So, I want to get into philosophy and started with the Greeks. After diving into the basics of mythology I finished the Iliad and currently I'm trying to make sense of it. There are a lot of interesting themes in this book but while reading I sometimes got the feeling reading an ancient poem version of The Avengers. There was good stuff and there was mundane stuff. That's not necessarily bad, but I'm wondering what do I need to get out of the Iliad in order to understand Plato and Aristotle?

I got an idea but I'm a brainlet and afraid that I focused and overanalyzed irrelevant stuff. So I would like to hear /lit/'s opinion on that:

The main thing I took away is that Ancient Greece was all about class and hierarchy. Power and glory did not came to the one who struggled for it but to the one who was destined for it, either by fate, gods, ancestry or social rank. The clearest manifestation is in the penultimate book:

>Achilles holds a chariot race to honor the death of Patroclus
>Antilochus has the shittiest horses, but tries to win the race not by strength but by cleverness
>He races head to head with Menelaus who has a higher rank, better horses and should be destined to come in before Antilochus
>However, Antilochus has the bigger balls and so he rushes towards the turning point not giving a fuck what happens when they both crash
>This strategy works, Menelaus chickens out, Antilochus comes in second, Menelaus third (the winner Diomedes won because the Gods interfered with the race)
>Menelaus goes full Karen and blames Antilochus of foul game
>Antilochus is smart enough to appease Menelaus by offering him his price
>Manelaus gets his shit together and relinquishes the price to Antilochus
>However, he warns Antilochus "to never overtake someone who is better than you"

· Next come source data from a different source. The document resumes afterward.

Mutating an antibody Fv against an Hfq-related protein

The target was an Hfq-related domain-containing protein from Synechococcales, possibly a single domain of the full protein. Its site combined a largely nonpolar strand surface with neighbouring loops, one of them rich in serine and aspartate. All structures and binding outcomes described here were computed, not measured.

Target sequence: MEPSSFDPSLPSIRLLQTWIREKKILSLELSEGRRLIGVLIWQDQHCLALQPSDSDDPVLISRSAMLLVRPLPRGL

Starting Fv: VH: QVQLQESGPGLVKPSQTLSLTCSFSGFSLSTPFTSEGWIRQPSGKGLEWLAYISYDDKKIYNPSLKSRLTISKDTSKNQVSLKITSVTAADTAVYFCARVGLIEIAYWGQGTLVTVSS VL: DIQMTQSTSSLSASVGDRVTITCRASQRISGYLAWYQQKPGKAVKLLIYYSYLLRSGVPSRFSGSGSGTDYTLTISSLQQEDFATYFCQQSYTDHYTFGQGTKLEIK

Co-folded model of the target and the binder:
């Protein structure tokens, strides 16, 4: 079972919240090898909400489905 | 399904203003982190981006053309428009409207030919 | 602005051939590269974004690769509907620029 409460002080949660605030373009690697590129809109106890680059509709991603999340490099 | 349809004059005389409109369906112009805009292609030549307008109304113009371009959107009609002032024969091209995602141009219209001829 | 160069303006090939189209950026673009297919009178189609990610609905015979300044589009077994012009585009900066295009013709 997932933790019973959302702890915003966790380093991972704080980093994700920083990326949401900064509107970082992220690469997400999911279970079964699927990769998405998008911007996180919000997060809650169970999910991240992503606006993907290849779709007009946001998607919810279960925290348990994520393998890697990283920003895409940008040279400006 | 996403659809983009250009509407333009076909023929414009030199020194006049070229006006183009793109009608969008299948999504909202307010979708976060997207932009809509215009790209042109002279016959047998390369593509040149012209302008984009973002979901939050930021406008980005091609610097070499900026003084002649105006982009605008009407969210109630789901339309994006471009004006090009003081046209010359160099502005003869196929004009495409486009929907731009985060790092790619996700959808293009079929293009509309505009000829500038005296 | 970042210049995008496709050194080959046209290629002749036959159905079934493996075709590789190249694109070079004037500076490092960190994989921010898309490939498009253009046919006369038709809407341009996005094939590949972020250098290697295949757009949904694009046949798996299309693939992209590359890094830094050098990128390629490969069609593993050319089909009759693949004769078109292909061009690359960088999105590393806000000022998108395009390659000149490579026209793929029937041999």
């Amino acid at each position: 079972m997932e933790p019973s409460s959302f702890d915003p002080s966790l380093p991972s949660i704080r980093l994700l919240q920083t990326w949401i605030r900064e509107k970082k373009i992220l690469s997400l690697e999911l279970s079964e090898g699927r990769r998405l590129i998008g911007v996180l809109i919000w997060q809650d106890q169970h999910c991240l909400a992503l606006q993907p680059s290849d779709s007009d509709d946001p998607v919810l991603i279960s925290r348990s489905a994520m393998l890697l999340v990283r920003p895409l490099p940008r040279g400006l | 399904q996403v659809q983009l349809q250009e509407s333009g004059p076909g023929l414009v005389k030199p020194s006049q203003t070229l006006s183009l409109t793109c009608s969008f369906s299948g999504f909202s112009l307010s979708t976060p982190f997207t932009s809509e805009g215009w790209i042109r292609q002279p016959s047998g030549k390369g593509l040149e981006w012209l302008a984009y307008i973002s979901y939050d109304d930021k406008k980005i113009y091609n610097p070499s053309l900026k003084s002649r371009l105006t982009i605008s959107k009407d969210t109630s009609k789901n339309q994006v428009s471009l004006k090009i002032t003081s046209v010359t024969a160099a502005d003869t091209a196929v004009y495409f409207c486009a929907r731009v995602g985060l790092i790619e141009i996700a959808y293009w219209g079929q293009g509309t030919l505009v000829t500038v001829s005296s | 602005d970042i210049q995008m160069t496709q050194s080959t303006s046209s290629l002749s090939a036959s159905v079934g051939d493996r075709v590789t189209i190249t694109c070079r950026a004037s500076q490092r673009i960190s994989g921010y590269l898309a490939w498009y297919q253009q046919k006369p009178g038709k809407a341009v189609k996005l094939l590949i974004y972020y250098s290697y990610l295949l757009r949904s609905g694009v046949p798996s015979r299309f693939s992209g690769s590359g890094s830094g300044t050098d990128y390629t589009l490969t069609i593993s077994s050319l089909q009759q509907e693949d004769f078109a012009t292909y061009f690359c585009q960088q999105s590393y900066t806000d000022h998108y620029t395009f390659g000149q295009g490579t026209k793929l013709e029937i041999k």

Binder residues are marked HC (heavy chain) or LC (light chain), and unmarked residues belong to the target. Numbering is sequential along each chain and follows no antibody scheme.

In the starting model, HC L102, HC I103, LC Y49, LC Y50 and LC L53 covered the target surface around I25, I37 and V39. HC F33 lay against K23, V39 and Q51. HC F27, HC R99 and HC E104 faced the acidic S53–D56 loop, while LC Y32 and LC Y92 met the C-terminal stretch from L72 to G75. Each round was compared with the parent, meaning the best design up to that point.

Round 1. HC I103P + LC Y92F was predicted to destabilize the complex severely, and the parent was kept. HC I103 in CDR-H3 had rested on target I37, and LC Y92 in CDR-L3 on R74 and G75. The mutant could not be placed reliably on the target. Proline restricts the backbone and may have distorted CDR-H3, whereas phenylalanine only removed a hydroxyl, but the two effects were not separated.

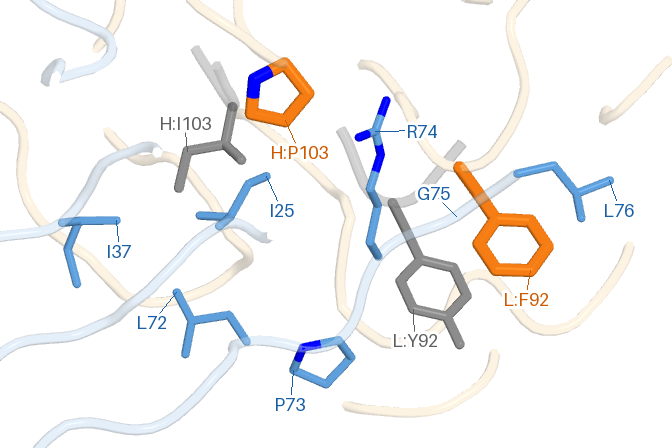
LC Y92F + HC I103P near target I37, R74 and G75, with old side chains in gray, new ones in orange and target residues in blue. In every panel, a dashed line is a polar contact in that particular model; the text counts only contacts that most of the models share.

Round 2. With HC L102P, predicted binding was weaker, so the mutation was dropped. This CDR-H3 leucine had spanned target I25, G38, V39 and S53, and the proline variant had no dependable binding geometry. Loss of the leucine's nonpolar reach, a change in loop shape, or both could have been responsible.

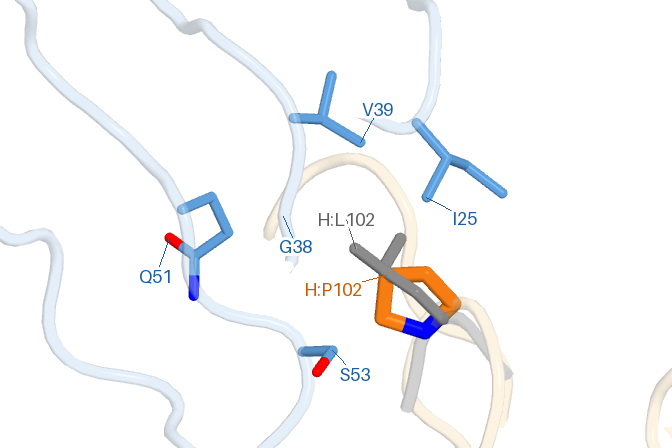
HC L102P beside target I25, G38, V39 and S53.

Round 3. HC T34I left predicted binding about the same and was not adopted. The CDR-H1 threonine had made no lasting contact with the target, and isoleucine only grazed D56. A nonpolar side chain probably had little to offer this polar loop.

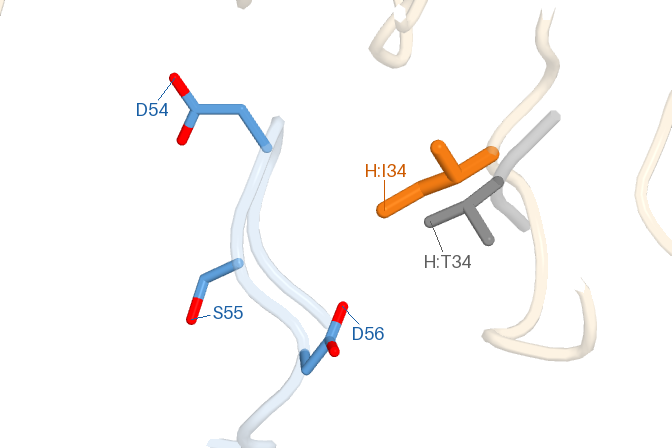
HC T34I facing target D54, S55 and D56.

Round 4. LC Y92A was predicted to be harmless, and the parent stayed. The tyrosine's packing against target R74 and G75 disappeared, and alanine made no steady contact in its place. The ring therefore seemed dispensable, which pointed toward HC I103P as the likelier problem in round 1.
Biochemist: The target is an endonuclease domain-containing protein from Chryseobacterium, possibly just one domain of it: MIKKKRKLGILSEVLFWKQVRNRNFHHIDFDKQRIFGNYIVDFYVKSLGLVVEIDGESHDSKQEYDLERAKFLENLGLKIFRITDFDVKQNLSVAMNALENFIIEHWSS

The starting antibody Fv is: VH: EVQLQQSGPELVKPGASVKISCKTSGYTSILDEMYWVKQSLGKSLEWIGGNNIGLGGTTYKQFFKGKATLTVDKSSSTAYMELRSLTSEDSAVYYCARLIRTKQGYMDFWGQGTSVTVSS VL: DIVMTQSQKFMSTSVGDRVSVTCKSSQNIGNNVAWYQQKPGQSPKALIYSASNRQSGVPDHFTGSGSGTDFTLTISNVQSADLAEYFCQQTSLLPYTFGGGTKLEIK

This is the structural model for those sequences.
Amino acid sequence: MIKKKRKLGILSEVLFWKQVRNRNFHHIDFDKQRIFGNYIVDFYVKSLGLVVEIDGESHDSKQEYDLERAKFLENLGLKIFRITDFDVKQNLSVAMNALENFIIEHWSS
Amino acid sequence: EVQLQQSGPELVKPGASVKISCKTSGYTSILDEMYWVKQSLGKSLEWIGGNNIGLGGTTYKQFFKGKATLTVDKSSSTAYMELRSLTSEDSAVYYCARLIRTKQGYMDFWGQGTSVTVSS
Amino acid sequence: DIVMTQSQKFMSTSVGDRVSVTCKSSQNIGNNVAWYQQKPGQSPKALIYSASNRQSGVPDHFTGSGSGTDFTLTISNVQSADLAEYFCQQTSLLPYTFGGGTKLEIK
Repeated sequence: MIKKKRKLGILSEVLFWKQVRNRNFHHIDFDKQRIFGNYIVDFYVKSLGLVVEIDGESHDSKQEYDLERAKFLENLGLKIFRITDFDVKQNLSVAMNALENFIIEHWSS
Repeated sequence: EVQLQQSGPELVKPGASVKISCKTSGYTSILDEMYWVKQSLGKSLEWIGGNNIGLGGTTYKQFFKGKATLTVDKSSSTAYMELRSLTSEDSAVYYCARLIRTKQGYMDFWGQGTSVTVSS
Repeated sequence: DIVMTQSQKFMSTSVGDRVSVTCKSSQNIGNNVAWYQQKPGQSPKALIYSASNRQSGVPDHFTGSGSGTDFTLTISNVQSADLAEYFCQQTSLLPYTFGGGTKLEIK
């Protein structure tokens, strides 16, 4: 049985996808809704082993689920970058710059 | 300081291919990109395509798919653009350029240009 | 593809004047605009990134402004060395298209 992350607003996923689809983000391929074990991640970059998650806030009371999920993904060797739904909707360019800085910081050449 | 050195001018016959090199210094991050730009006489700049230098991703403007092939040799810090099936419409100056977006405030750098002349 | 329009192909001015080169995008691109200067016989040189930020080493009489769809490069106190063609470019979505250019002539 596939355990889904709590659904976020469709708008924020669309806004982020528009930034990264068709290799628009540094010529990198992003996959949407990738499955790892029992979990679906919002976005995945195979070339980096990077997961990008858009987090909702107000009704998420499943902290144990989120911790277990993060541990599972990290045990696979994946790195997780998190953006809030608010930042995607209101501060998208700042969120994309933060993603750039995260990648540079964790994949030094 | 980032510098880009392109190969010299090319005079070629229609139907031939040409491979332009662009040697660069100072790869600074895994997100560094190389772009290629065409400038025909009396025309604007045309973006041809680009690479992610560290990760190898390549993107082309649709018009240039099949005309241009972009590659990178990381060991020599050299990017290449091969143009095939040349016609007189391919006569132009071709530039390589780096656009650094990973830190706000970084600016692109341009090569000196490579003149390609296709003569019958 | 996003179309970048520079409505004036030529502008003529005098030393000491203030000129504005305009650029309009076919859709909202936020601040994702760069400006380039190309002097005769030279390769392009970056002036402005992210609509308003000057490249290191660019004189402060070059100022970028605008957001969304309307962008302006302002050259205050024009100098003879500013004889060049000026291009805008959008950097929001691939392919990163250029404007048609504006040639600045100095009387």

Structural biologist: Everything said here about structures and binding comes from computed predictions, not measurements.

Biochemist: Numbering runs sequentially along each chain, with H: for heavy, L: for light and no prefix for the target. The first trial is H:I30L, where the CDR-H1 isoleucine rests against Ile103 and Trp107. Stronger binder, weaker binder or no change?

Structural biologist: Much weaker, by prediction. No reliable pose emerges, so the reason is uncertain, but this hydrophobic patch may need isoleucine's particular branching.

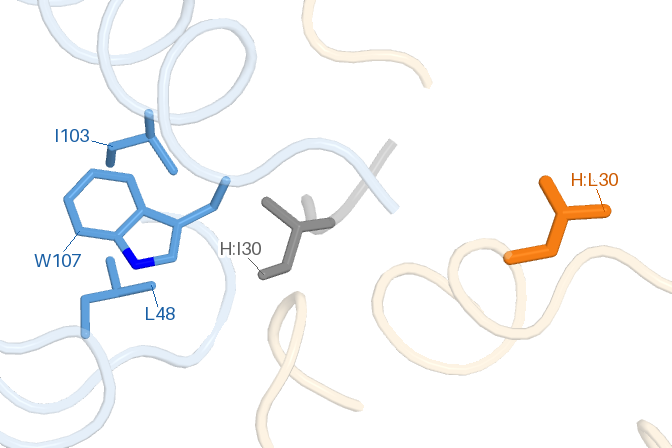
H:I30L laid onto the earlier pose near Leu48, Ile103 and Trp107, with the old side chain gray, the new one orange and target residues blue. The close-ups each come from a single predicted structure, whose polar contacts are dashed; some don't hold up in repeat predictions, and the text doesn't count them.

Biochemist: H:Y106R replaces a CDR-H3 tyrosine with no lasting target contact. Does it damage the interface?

But Menelaus was not better, because then he would have won, Homer. Of course you could say that Menelaus just acts retarded, but usually when a character does something "bad" (in the sense: Homer perceived it as bad) in the Iliad other characters stepped in to correct them, but this does not happen in this case. To me this shows that Homer (and the Ancient Greeks) also thought that Menelaus was clearly the better driver because of his rank.